— AIM OF THE TASK —
Reproduce word for word the lines between those holding "Y98->L with target E25, Q26 and R77." and "I96->R with target E25, S74 and R77.", inclusive, and nothing else from the data below.

____________________

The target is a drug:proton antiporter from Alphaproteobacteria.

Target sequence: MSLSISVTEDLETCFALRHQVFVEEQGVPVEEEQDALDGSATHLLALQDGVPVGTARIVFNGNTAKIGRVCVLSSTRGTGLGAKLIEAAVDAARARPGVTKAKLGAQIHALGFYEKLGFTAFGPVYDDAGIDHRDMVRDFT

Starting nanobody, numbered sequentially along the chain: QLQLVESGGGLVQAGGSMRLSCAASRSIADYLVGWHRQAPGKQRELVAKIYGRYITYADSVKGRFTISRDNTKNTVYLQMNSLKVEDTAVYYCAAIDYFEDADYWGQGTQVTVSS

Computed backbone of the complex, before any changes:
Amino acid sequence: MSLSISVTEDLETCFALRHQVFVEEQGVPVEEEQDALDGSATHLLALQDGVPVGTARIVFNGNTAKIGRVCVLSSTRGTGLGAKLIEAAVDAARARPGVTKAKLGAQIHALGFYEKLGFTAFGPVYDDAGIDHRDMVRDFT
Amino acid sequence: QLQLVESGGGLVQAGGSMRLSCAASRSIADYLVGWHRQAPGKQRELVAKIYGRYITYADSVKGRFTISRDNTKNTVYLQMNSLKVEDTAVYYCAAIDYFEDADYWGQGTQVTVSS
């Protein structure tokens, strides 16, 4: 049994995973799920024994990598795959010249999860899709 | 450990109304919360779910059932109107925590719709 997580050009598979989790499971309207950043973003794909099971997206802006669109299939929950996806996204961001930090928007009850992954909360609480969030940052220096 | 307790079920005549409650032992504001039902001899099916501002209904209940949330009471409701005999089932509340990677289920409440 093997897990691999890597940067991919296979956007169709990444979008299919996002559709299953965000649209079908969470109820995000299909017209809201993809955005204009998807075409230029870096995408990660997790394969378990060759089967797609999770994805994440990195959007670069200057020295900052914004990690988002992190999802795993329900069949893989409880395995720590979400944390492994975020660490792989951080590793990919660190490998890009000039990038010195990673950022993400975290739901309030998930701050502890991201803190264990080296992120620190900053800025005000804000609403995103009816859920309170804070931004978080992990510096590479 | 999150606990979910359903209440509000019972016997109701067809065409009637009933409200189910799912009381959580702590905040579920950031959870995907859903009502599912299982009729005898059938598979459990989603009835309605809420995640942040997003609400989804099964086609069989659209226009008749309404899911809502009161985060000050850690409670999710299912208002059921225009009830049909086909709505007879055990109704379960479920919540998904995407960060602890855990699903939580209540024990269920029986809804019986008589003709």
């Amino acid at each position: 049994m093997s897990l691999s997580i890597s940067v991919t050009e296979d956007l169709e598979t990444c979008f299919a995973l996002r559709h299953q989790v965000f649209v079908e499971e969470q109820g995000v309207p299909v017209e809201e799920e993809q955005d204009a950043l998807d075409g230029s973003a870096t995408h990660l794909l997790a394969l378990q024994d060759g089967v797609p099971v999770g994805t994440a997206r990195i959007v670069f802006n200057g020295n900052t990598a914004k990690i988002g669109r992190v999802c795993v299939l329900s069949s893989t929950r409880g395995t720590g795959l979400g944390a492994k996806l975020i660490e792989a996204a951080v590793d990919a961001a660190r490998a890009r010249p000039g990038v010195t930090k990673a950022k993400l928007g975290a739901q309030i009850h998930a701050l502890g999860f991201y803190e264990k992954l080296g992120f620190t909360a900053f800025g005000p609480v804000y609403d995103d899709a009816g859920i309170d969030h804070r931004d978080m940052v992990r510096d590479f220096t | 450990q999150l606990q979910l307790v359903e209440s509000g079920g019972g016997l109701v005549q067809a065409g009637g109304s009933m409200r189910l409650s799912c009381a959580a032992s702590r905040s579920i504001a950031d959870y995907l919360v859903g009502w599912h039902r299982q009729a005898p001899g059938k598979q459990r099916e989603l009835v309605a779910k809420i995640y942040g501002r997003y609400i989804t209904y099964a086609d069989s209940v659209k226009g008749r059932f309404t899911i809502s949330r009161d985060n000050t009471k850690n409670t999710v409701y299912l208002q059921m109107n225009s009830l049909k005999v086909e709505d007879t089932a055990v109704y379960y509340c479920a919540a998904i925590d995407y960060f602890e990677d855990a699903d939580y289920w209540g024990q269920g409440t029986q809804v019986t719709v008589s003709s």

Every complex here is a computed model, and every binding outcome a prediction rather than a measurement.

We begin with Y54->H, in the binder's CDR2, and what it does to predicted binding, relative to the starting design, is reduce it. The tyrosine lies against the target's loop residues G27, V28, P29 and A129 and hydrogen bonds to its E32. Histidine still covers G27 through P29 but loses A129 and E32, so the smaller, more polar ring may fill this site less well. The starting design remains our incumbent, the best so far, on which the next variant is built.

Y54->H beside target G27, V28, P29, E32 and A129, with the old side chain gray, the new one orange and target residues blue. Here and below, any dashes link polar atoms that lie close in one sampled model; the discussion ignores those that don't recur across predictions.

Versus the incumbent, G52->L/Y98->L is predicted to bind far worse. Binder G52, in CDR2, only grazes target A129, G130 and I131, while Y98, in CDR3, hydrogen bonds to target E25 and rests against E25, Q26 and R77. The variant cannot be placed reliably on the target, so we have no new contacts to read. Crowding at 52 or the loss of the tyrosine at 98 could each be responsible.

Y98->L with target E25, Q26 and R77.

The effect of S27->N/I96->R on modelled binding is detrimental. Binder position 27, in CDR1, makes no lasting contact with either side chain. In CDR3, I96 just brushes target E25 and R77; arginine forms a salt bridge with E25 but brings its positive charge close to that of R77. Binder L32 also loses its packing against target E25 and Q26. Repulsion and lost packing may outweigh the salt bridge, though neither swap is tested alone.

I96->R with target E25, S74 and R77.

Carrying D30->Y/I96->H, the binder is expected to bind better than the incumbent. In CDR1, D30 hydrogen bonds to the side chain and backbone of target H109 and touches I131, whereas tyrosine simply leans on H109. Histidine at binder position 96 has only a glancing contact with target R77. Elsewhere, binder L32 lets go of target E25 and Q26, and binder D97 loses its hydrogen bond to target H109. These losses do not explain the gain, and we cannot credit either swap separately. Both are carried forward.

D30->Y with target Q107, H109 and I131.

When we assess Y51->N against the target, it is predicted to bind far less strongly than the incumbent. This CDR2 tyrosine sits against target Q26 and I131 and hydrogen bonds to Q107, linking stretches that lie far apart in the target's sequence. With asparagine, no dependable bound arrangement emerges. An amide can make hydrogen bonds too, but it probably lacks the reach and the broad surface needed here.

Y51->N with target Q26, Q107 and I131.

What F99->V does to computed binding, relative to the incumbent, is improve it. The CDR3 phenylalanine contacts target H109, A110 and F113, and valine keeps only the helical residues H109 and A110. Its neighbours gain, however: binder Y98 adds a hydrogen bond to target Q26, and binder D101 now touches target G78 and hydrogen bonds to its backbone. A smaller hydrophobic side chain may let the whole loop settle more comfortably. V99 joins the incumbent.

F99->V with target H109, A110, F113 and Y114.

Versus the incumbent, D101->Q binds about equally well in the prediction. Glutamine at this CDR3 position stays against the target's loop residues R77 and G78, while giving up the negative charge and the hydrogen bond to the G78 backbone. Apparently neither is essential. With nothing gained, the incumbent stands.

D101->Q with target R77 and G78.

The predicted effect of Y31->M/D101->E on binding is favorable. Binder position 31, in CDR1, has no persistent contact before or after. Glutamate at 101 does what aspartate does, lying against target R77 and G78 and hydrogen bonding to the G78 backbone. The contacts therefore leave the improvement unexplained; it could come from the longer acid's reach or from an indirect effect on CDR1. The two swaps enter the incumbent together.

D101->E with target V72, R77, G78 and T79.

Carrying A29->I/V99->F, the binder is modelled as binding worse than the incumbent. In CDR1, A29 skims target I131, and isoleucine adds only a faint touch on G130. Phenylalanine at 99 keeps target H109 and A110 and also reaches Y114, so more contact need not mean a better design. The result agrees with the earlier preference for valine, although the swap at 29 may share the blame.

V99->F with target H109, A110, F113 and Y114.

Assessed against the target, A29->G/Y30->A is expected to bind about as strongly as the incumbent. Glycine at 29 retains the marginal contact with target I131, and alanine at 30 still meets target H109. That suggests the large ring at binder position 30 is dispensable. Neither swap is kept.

____________________

— TASK OUTPUT —
Y98->L with target E25, Q26 and R77.

The effect of S27->N/I96->R on modelled binding is detrimental. Binder position 27, in CDR1, makes no lasting contact with either side chain. In CDR3, I96 just brushes target E25 and R77; arginine forms a salt bridge with E25 but brings its positive charge close to that of R77. Binder L32 also loses its packing against target E25 and Q26. Repulsion and lost packing may outweigh the salt bridge, though neither swap is tested alone.

I96->R with target E25, S74 and R77.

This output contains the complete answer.